▸ **TASK INSTRUCTIONS**: Among the entries below, only the lines starting at the one with "Modeller: Every structure" and ending at the one with "Modeller: Less avid, the", both included, are to be printed exactly.

Data records
◇ ◇ ◇ ◇

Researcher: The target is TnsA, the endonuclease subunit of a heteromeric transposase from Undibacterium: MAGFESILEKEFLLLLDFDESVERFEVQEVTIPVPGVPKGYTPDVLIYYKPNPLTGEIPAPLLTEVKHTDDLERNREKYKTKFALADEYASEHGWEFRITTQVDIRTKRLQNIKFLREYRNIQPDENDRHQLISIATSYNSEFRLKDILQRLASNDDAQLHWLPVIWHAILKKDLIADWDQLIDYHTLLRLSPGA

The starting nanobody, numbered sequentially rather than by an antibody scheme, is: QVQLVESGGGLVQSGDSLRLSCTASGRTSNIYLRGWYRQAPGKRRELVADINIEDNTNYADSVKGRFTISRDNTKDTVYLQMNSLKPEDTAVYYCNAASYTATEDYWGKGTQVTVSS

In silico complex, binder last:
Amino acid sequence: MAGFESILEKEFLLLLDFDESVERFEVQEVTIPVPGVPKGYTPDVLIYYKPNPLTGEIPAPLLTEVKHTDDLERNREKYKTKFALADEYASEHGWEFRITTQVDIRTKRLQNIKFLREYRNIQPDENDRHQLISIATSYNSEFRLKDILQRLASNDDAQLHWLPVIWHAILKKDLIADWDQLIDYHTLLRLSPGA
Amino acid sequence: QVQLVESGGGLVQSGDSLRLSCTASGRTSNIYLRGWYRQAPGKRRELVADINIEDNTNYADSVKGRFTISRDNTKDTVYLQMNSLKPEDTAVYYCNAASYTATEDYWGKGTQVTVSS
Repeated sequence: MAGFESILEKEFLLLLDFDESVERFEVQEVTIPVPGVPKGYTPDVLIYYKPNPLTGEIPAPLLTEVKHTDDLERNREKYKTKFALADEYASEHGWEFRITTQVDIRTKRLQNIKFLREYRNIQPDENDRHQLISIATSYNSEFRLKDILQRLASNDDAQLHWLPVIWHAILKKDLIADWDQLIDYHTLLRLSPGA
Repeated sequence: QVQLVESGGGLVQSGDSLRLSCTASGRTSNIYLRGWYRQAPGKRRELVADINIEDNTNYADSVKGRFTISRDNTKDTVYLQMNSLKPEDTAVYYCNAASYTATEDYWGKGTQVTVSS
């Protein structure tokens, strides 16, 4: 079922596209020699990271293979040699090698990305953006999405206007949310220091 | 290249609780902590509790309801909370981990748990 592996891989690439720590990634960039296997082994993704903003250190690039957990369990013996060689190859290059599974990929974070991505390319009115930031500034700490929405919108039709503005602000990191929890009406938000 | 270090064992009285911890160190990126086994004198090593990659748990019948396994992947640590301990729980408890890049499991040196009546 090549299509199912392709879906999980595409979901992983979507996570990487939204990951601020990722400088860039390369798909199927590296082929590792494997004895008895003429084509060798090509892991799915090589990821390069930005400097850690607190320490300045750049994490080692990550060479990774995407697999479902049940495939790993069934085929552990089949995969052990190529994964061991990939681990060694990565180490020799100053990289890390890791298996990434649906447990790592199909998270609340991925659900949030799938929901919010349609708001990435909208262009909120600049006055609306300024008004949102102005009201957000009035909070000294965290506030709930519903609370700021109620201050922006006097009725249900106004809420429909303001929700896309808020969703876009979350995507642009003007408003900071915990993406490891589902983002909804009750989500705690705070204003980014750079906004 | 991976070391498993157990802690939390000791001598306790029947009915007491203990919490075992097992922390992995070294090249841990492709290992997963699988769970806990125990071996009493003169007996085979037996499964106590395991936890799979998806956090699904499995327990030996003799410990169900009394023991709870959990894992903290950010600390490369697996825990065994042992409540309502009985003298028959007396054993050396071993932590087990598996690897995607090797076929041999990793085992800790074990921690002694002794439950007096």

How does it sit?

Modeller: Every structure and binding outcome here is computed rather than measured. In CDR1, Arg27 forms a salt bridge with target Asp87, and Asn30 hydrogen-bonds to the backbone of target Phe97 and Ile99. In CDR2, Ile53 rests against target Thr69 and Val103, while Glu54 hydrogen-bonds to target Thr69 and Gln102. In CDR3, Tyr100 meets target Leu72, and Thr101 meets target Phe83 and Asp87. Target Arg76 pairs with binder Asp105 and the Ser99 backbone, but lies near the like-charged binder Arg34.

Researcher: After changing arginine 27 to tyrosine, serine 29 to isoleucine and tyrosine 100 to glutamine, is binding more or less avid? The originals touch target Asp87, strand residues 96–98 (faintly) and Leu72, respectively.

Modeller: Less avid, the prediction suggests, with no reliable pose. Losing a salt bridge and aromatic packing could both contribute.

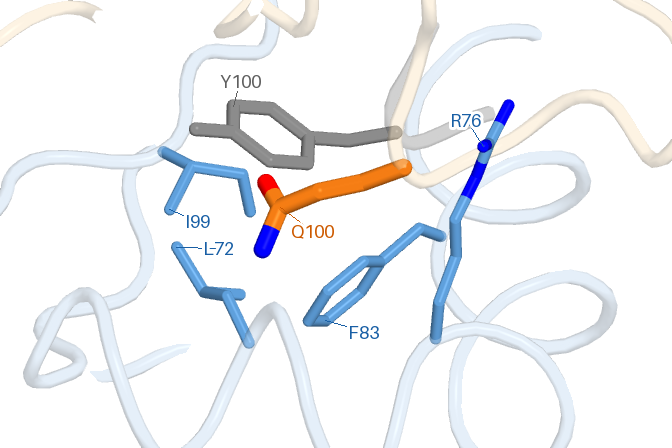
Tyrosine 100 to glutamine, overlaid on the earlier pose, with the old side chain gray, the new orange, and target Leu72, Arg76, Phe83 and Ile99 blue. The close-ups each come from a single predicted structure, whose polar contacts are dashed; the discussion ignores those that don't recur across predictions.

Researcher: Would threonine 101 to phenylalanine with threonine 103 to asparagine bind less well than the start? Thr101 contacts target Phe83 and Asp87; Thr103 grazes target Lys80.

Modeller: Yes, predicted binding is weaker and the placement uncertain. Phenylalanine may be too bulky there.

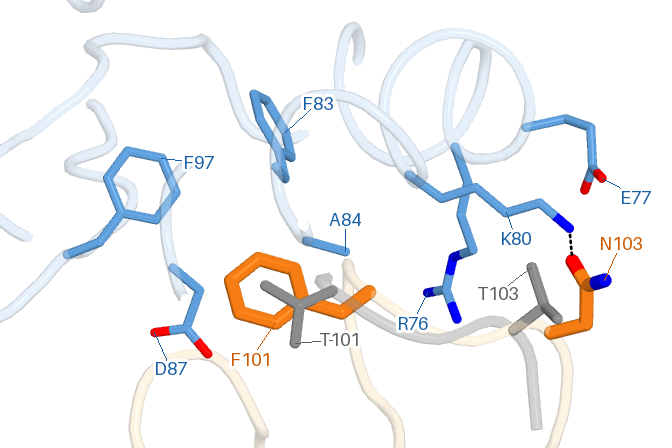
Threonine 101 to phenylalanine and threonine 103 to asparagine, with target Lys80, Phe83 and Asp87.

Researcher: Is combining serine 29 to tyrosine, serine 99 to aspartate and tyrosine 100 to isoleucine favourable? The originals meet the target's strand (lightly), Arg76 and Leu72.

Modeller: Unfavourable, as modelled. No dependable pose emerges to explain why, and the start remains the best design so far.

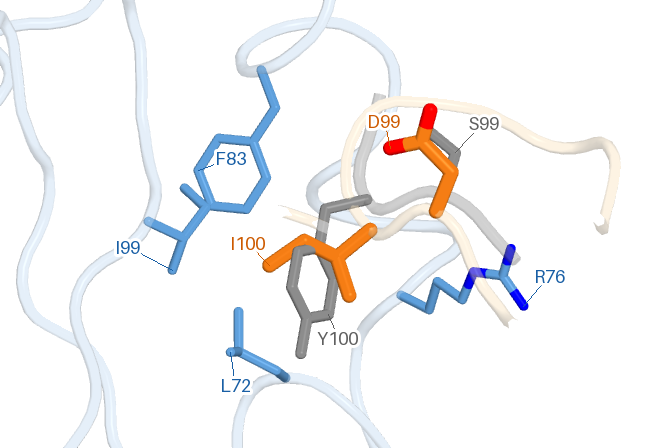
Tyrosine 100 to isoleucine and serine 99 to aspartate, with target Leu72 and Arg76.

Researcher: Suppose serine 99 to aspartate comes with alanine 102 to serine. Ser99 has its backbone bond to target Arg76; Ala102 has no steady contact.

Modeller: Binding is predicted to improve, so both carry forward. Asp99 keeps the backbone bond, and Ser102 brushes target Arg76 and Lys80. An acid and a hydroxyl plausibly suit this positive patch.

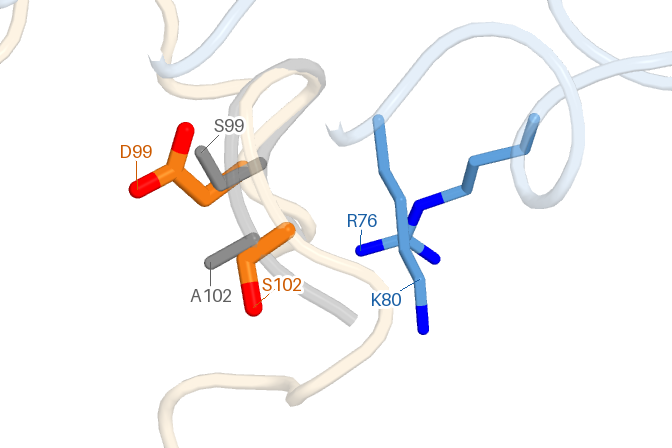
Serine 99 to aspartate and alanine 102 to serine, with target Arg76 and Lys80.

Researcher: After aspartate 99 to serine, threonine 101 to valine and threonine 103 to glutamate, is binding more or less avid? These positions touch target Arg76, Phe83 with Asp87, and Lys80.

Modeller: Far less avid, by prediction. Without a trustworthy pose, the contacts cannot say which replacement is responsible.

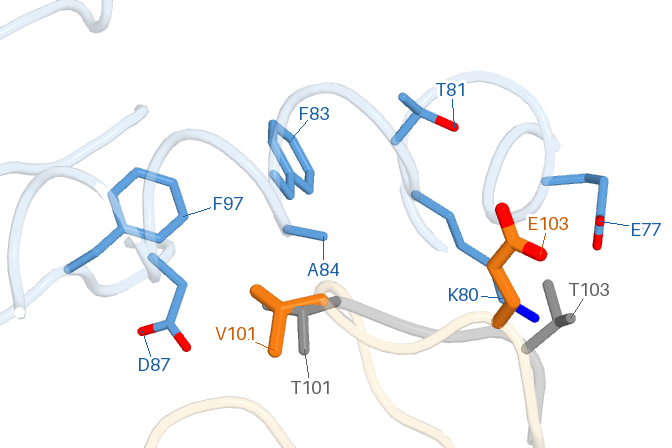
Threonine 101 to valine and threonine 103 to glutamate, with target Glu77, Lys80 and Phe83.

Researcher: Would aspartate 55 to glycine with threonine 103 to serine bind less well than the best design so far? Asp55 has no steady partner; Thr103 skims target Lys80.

◇ ◇ ◇ ◇

▸ **OUTPUT BELOW**:
Modeller: Every structure and binding outcome here is computed rather than measured. In CDR1, Arg27 forms a salt bridge with target Asp87, and Asn30 hydrogen-bonds to the backbone of target Phe97 and Ile99. In CDR2, Ile53 rests against target Thr69 and Val103, while Glu54 hydrogen-bonds to target Thr69 and Gln102. In CDR3, Tyr100 meets target Leu72, and Thr101 meets target Phe83 and Asp87. Target Arg76 pairs with binder Asp105 and the Ser99 backbone, but lies near the like-charged binder Arg34.

Researcher: After changing arginine 27 to tyrosine, serine 29 to isoleucine and tyrosine 100 to glutamine, is binding more or less avid? The originals touch target Asp87, strand residues 96–98 (faintly) and Leu72, respectively.

Modeller: Less avid, the prediction suggests, with no reliable pose. Losing a salt bridge and aromatic packing could both contribute.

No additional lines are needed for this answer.